The mystery of “Baby Doe” sparked a massive social media campaign to try to find out what happened to her. The name of the child has yet to be released.
Authorities have also executed a search warrant at a home outside Boston in connection to the case and have taken one person into custody, according to NBC affiliate WHDH, who says the search warrant helped identify the girl.
A spokesman for the district attorney’s office said the investigation remains “very active.”
The girl was named “Baby Doe” by investigators and was estimated to be 4 years old.
Her body was found on Deer Island in Winthrop on June 25 by a woman walking a dog. Stay with WFLA.com for updates.
Police immediately appealed to the public for help in identifying the girl.

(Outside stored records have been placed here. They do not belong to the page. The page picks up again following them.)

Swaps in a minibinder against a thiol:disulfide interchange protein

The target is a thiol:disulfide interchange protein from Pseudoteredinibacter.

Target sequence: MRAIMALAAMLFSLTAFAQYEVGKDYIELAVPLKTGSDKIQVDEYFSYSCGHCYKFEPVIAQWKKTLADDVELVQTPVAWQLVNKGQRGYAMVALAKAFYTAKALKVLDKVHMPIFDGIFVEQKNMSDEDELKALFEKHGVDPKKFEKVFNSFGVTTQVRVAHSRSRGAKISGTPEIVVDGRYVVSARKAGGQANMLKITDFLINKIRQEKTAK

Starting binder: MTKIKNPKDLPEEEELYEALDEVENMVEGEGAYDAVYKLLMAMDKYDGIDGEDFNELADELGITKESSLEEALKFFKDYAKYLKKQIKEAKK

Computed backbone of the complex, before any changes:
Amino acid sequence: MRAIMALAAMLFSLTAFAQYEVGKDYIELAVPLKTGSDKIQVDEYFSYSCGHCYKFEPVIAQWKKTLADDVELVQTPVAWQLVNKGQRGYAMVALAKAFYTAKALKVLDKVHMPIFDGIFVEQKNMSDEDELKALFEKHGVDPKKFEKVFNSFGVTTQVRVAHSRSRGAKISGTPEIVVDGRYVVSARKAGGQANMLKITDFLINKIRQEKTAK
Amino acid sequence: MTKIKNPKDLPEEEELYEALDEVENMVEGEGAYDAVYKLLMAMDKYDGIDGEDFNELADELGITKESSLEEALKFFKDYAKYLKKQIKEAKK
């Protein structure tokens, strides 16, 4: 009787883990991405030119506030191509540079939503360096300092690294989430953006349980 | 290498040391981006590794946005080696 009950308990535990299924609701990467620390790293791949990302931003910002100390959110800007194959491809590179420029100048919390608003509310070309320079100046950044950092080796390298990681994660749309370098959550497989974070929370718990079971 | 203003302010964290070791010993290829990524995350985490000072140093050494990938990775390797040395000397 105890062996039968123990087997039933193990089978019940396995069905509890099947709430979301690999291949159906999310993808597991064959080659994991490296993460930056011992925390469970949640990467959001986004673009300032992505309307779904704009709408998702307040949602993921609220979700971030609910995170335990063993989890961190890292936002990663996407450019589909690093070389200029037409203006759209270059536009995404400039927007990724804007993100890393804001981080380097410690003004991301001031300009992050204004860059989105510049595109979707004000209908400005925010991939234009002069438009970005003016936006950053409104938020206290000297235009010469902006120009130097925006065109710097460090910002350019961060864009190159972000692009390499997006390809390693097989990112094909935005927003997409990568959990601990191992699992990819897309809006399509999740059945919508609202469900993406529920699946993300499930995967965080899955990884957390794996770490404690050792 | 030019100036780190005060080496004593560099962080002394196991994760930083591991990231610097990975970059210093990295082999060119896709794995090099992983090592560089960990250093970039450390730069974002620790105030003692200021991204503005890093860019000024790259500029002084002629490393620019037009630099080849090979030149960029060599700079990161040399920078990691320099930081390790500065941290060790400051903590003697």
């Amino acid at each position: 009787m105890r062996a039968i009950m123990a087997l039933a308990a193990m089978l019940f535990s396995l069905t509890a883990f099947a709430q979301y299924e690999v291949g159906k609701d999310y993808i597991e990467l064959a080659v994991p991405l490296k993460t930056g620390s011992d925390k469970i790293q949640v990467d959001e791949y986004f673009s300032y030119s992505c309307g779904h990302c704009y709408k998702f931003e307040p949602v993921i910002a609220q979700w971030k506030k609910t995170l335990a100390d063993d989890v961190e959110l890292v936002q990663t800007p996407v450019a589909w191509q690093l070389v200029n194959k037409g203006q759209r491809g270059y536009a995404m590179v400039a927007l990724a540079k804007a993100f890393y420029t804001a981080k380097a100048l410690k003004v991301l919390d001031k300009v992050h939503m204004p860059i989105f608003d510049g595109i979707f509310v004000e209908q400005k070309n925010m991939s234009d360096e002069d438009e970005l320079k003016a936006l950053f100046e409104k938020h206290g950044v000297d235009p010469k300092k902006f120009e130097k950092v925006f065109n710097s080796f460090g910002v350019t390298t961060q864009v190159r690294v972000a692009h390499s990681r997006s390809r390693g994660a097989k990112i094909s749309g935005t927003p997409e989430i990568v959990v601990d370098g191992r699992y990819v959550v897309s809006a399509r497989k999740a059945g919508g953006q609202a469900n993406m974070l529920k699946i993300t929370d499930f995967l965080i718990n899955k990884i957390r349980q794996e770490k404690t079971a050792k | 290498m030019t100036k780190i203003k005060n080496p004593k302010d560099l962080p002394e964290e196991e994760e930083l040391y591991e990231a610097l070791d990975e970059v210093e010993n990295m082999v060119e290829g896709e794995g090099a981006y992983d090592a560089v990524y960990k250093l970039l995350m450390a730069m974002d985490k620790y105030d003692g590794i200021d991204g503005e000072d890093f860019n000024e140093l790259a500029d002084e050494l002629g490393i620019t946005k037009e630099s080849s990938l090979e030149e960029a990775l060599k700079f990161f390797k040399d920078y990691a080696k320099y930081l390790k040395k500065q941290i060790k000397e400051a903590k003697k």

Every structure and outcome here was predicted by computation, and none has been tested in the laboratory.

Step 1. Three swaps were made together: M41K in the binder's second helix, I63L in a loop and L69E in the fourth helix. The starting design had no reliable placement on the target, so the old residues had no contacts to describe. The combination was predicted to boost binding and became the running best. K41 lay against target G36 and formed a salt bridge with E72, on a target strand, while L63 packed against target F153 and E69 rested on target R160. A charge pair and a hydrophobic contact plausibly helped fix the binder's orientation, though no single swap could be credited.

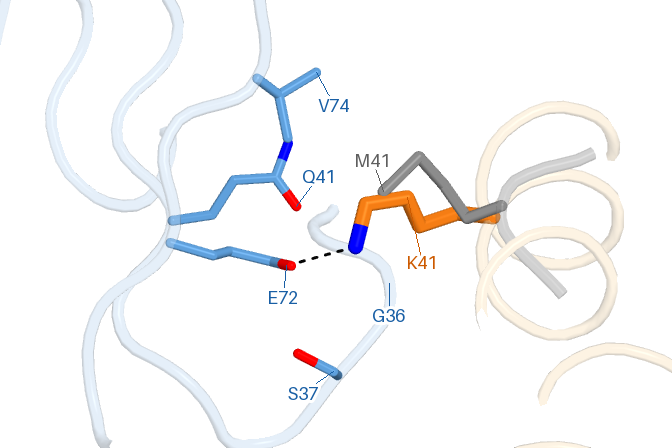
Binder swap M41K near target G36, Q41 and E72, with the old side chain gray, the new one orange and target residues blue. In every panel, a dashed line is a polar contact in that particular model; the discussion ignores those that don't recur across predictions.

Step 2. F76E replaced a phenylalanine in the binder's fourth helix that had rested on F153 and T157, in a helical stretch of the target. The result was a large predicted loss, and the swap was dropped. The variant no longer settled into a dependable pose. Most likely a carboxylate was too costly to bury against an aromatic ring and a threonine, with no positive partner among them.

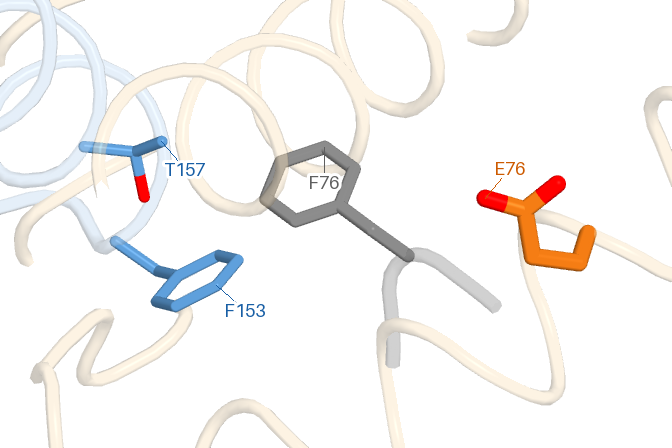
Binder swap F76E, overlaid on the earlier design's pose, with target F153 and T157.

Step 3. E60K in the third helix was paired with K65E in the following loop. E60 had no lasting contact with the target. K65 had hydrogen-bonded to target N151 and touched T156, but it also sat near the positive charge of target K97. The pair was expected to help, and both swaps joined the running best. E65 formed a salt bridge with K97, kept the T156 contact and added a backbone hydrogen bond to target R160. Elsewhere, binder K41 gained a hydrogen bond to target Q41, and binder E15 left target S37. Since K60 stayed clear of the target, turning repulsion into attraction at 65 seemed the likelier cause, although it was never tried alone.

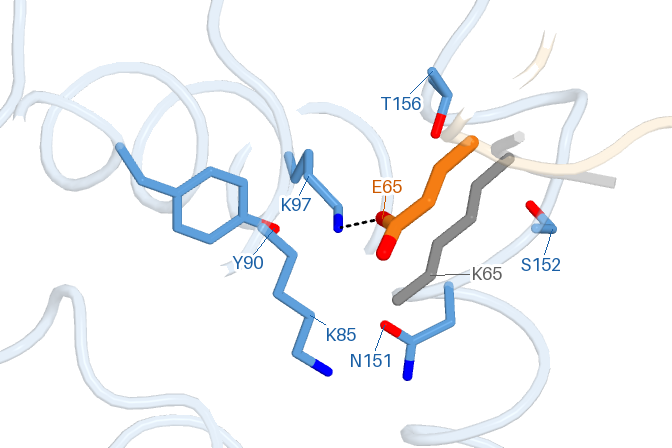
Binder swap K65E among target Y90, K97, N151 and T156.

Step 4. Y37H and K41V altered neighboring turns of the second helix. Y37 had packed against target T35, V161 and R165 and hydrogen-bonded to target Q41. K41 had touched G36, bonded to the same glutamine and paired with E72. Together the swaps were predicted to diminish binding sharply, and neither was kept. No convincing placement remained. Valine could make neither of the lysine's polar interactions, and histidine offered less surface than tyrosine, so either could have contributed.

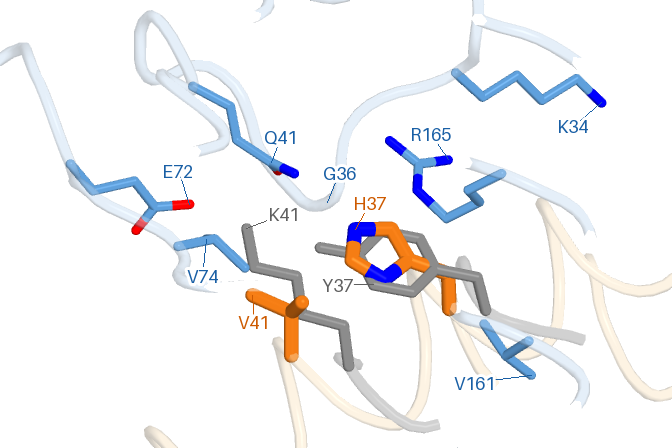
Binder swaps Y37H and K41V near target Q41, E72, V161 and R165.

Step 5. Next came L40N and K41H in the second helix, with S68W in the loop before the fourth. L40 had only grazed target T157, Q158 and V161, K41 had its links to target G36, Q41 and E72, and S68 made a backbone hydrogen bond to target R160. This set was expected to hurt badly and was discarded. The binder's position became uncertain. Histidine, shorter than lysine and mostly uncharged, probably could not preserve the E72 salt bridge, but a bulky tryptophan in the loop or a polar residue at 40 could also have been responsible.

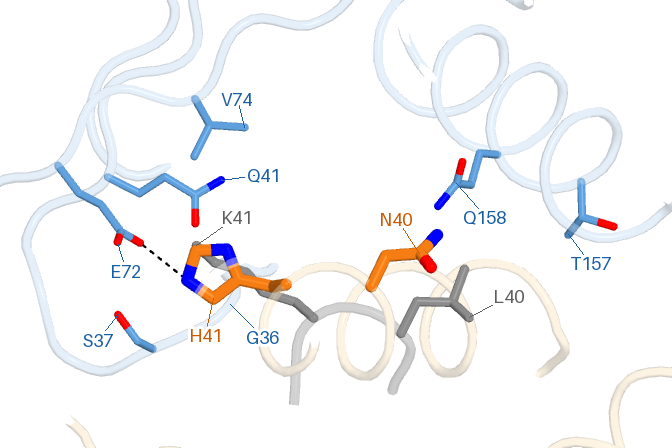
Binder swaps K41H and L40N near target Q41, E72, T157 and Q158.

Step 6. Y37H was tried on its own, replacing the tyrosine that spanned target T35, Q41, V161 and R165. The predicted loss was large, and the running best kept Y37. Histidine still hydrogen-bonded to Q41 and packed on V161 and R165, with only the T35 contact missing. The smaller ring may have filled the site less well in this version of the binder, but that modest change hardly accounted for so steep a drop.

Using photos of her remains, the National Center for Missing and Exploited Children created a composite image of what the girl might have looked like when she was alive.
Within two weeks of the discovery of her body, the image of the chubby-cheeked, brown-eyed girl had tugged on heartstrings around the world.
By early July, the image had been liked on the Massachusetts State Police Facebook page by more than 50,000 people and shared more than 615,000 times, reaching an estimated 47 million people.
Authorities set up an anonymous text line and were flooded with tips. The tips led authorities to check on the well-being of dozens of little girls but did not lead them to Baby Doe’s family.
Despite the widespread publicity, investigators have been frustrated for months trying to figure out who she was and how she died.
There were no obvious signs of trauma to her body. An autopsy performed by the state medical examiner’s office did not immediately determine the manner or cause of her death.
Police chased down tips from around the world, but experts determined pollen on the girl’s blanket and leggings and in her hair came from trees found in New England.